Task material:

*-*-*

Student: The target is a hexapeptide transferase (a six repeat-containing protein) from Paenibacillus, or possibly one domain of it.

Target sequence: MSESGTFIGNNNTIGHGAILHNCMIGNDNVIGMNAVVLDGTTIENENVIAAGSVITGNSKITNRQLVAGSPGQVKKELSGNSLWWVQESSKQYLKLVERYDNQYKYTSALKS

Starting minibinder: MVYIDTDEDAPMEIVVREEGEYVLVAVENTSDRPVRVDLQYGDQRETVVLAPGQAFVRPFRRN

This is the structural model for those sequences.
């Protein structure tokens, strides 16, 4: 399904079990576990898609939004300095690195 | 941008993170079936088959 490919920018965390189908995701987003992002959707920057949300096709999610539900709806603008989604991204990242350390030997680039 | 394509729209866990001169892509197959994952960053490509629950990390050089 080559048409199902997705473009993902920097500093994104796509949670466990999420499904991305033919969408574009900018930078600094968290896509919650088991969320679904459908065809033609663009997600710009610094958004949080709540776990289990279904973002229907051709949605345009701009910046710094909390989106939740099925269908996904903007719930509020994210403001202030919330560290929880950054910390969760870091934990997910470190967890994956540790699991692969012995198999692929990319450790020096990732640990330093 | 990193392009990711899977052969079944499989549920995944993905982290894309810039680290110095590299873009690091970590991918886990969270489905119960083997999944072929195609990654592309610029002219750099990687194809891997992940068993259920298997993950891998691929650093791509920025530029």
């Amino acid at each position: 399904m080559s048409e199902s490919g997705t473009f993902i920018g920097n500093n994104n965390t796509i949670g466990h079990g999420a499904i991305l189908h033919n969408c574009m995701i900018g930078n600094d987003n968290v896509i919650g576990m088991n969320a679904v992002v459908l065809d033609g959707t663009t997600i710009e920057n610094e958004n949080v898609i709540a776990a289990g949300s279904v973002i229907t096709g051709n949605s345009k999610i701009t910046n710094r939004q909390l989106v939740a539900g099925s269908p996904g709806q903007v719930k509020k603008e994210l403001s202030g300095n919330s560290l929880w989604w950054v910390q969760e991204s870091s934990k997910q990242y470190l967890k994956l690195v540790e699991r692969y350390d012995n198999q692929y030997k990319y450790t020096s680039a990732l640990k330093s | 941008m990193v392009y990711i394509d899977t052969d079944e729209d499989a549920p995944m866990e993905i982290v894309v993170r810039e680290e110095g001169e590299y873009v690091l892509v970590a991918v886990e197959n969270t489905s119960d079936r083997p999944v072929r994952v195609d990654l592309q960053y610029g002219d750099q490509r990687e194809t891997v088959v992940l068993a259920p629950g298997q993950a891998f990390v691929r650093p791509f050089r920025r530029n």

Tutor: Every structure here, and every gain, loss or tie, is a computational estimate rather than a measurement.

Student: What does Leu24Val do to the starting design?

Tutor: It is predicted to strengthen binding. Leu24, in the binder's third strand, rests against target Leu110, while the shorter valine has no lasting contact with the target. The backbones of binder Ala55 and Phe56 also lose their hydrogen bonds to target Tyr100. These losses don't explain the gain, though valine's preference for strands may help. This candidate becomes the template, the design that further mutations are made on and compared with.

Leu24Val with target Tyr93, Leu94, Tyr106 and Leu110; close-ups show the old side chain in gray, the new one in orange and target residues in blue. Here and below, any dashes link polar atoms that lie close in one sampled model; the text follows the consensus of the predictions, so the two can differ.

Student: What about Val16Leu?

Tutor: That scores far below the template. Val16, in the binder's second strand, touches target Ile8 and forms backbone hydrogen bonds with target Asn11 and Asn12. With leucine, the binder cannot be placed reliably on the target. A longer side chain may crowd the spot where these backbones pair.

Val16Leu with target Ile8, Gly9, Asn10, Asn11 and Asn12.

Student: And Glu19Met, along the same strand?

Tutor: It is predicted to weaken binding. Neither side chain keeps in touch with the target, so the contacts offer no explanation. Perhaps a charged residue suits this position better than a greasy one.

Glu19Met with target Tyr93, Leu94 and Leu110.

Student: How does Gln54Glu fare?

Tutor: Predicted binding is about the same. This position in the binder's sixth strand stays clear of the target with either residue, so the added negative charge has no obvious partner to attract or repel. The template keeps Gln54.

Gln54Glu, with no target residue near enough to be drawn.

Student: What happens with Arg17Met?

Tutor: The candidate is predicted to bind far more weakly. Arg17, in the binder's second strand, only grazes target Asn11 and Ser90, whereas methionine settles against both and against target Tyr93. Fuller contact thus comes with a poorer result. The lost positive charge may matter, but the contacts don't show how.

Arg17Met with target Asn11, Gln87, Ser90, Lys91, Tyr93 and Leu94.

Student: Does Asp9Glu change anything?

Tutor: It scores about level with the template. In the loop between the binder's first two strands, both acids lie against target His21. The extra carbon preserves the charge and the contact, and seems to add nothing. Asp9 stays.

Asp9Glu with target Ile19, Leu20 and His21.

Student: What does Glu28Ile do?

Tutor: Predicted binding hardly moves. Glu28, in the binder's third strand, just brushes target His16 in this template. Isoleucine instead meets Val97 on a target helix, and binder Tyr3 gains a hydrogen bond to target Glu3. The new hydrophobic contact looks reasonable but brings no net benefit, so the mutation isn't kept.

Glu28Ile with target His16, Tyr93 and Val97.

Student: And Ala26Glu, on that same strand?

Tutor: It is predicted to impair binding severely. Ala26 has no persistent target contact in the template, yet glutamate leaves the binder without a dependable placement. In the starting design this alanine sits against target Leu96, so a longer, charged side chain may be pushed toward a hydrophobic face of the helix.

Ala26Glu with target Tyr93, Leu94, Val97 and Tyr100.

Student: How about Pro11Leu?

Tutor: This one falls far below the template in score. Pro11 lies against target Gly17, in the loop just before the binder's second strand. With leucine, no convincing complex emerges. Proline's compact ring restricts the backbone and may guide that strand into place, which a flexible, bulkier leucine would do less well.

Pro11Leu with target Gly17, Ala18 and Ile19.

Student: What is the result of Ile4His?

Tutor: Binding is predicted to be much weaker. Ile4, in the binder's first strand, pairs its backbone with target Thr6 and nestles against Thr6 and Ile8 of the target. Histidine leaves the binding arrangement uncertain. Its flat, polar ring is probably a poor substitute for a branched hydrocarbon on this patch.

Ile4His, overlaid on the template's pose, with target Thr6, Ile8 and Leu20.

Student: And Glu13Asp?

*-*-*

What the task asks: What you write must be the entries restated word for word, from the opening line through the one holding "structure tokens, strides", with nothing else.

Expected answer:
Student: The target is a hexapeptide transferase (a six repeat-containing protein) from Paenibacillus, or possibly one domain of it.

Target sequence: MSESGTFIGNNNTIGHGAILHNCMIGNDNVIGMNAVVLDGTTIENENVIAAGSVITGNSKITNRQLVAGSPGQVKKELSGNSLWWVQESSKQYLKLVERYDNQYKYTSALKS

Starting minibinder: MVYIDTDEDAPMEIVVREEGEYVLVAVENTSDRPVRVDLQYGDQRETVVLAPGQAFVRPFRRN

This is the structural model for those sequences.
């Protein structure tokens, strides 16, 4: 399904079990576990898609939004300095690195 | 941008993170079936088959 490919920018965390189908995701987003992002959707920057949300096709999610539900709806603008989604991204990242350390030997680039 | 394509729209866990001169892509197959994952960053490509629950990390050089 080559048409199902997705473009993902920097500093994104796509949670466990999420499904991305033919969408574009900018930078600094968290896509919650088991969320679904459908065809033609663009997600710009610094958004949080709540776990289990279904973002229907051709949605345009701009910046710094909390989106939740099925269908996904903007719930509020994210403001202030919330560290929880950054910390969760870091934990997910470190967890994956540790699991692969012995198999692929990319450790020096990732640990330093 | 990193392009990711899977052969079944499989549920995944993905982290894309810039680290110095590299873009690091970590991918886990969270489905119960083997999944072929195609990654592309610029002219750099990687194809891997992940068993259920298997993950891998691929650093791509920025530029």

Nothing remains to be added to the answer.